One has just been sent out as a biblical dove, has found nothing green, and slips back
into the darkness of the ark -- Kafka

Thursday, August 1, 2013

Swedenborg's "Heaven and Hell"

Heaven and Hell is the common English title of a book written by Emanuel Swedenborg in Latin, published in 1758. The full title is Heaven and its Wonders and Hell From Things Heard and Seen, or, in Latin: De Caelo et Ejus Mirabilibus et de inferno, ex Auditis et Visis.


Introduction

This book is a detailed description of the afterlife, how people live after the death of the physical body. The book owes its appeal to that subject matter. Whatever is uncertain in this world, one thing is certain - we all shall die, and there are few who have not, at some time, meditated on this inevitable change.[1]

Some topics are discussed below. For a full listing of the book’s coverage see its Table of Contents[2] An article about Swedenborg[3] includes a list of biographies about him, with a brief analysis of each biographer's point of view.[4] Some of the things he claims to have experienced are that there are Jews, Muslims and people of pre-Christian times ("pagans" such as Romans and Greeks) in Heaven. He says he spoke to married angel couples from the Golden Age who had been happy in heaven for thousands of years.[5] The fundamental issue of life, he says, is that love of self or of the world drives one towards Hell, and love of God and of fellow beings drives one towards Heaven.

The work proved to be influential. It has been translated into a number of languages, including Danish, French, English, Hindi, Russian, Spanish, Icelandic, Swedish and Zulu. A variety of important cultural figures, both writers and artists, were influenced by Swedenborg, including Johnny Appleseed, William Blake, Jorge Luis Borges, Daniel Burnham, Arthur Conan Doyle,[6] Ralph Waldo Emerson,[7] John Flaxman, George Inness, Henry James, Sr., Carl Jung,[8] Immanuel Kant, Honoré de Balzac, Helen Keller, Czesław Miłosz, August Strindberg, D. T. Suzuki, and W. B. Yeats. Edgar Allan Poe mentions this book in his work The Fall of the House of Usher.[9] It also plays an important role in Honoré de Balzac's novel Louis Lambert.[10] William Blake referred to and criticized Heaven and Hell and Swedenborg by name several times in his poetical/theological essay The Marriage of Heaven and Hell.

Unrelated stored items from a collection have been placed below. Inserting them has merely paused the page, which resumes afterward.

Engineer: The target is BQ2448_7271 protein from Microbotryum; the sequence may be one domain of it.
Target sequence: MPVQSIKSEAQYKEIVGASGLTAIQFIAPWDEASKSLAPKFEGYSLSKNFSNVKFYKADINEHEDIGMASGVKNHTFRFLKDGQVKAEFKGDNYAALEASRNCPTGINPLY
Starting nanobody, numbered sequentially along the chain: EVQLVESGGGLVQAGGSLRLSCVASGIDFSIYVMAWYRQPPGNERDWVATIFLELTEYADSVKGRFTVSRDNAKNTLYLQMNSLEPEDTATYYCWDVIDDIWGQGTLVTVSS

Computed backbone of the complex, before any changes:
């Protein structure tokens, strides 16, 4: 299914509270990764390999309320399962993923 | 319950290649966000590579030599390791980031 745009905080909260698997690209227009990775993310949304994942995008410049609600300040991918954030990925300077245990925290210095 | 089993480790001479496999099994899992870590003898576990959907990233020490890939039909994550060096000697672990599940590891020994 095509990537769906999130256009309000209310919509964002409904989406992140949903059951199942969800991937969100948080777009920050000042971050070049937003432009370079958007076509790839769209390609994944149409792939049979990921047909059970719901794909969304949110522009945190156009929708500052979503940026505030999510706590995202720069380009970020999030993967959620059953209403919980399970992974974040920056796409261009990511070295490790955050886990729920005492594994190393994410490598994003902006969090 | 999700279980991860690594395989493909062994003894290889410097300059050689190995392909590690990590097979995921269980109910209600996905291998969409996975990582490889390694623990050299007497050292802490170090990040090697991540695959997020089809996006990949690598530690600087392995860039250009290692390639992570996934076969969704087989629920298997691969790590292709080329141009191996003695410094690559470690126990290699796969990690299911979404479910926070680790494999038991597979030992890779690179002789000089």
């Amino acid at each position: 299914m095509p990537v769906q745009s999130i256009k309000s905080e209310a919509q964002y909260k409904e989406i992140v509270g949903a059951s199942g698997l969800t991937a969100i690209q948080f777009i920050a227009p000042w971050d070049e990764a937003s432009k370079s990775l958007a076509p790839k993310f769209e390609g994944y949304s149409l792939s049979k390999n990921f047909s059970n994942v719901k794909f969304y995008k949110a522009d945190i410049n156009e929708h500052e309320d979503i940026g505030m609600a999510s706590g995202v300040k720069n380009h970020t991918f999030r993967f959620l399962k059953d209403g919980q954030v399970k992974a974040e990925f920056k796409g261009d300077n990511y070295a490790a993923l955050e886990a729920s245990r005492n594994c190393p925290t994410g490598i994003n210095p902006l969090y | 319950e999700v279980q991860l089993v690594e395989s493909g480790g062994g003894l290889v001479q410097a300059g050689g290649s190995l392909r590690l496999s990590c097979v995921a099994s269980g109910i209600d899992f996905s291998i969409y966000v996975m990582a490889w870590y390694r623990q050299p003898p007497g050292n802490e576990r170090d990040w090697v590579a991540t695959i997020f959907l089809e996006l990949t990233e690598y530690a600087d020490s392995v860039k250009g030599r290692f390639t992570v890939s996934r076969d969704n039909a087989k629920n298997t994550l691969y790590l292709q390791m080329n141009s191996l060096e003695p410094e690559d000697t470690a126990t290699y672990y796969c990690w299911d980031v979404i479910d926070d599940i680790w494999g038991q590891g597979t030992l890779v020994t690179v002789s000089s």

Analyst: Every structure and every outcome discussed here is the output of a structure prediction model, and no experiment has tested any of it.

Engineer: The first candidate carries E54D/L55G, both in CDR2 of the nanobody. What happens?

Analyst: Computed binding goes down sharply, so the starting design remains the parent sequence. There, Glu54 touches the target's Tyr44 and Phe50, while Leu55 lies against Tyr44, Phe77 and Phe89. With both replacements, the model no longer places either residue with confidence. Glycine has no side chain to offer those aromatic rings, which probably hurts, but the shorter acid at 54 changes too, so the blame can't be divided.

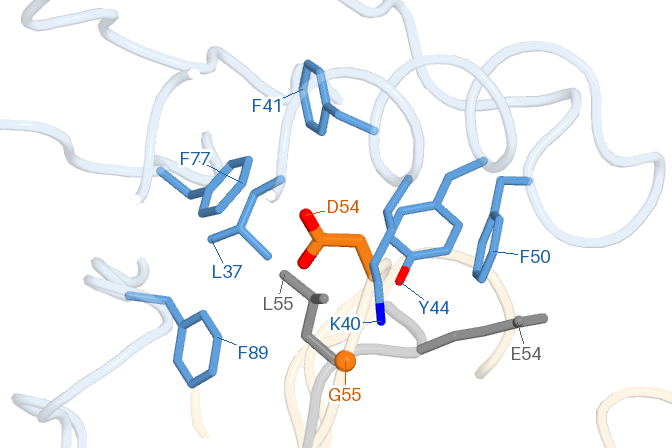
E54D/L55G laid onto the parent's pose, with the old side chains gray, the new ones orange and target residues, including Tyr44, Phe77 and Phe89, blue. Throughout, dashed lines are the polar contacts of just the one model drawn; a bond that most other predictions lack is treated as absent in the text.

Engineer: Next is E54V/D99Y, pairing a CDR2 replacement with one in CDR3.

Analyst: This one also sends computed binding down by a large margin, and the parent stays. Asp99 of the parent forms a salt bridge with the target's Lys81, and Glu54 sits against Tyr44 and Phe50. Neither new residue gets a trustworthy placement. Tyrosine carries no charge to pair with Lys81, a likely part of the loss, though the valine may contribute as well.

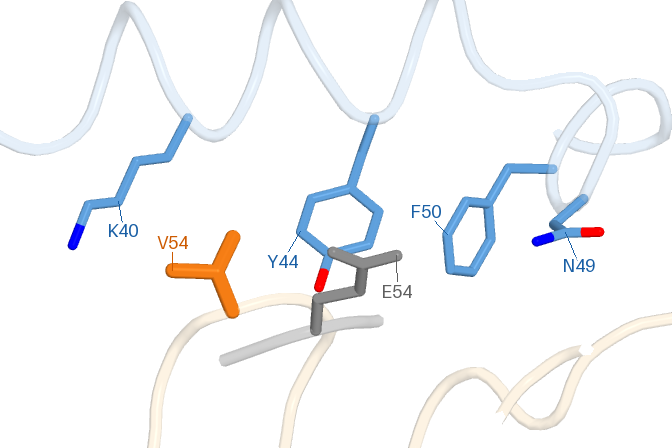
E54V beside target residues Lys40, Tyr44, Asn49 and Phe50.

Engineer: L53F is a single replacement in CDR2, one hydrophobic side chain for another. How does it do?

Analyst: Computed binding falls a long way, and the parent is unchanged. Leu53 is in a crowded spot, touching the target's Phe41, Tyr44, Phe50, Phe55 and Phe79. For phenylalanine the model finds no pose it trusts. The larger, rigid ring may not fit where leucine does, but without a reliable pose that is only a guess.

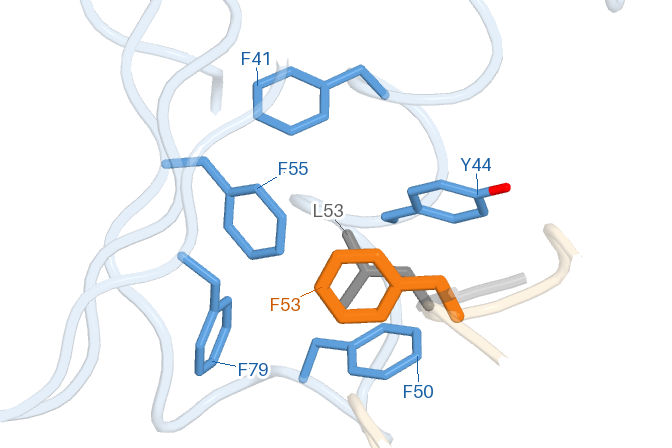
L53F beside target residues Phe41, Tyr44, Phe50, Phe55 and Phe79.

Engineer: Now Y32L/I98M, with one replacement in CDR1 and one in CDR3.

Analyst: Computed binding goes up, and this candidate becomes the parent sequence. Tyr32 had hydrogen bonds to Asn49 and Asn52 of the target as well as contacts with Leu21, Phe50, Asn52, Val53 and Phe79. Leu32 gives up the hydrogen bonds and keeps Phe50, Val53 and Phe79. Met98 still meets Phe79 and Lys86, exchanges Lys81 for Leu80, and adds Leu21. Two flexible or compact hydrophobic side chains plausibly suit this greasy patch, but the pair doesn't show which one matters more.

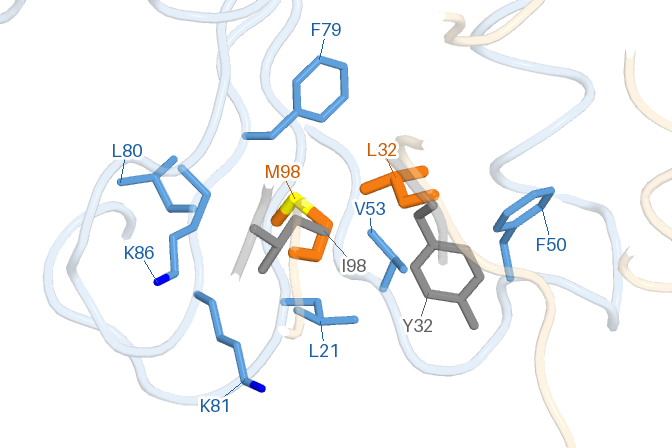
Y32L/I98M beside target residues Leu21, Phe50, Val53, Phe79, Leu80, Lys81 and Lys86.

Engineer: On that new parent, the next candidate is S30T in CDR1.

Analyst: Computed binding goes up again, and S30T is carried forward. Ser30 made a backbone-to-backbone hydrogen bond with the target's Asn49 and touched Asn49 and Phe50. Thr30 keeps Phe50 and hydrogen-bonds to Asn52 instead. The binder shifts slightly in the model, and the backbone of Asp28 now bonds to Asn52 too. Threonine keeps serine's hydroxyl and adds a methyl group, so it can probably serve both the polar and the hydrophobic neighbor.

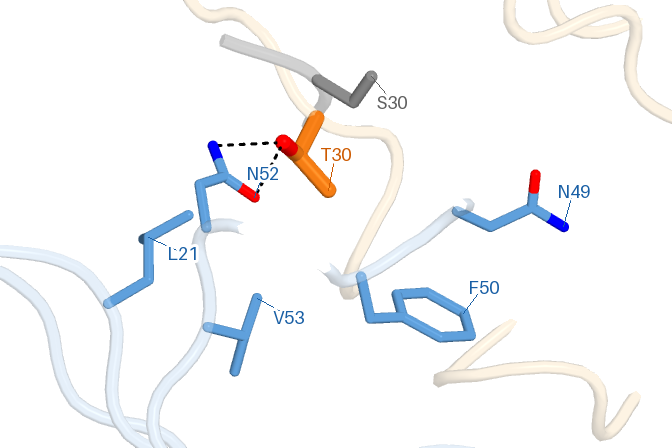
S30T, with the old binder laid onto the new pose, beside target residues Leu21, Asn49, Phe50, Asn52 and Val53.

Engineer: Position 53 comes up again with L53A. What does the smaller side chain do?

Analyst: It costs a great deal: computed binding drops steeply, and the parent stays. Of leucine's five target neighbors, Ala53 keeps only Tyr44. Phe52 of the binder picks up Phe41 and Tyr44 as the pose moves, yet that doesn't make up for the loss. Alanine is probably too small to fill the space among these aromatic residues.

Swedenborg wrote about Heaven and Hell based on what he said was revelation from God.[11] According to Swedenborg, God is love itself.[12] and intends everyone to go to heaven. That was His purpose for creation.[13] Thus, God is never angry, Swedenborg says, and does not cast anyone into Hell. The appearance of Him being angry at evil-doers was permitted due to the primitive level of understanding of people in Biblical times. Specifically, holy fear was needed to keep the people of those times from sinking irretrievably into the consequences of their evils. The holy fear idea was in keeping with the fundamental truth that even they could understand, that everything comes from Jehovah.[14] In the internal, spiritual sense of the Word, however, revealed in Swedenborg’s works, God can be clearly seen for the loving Person He actually is.[15]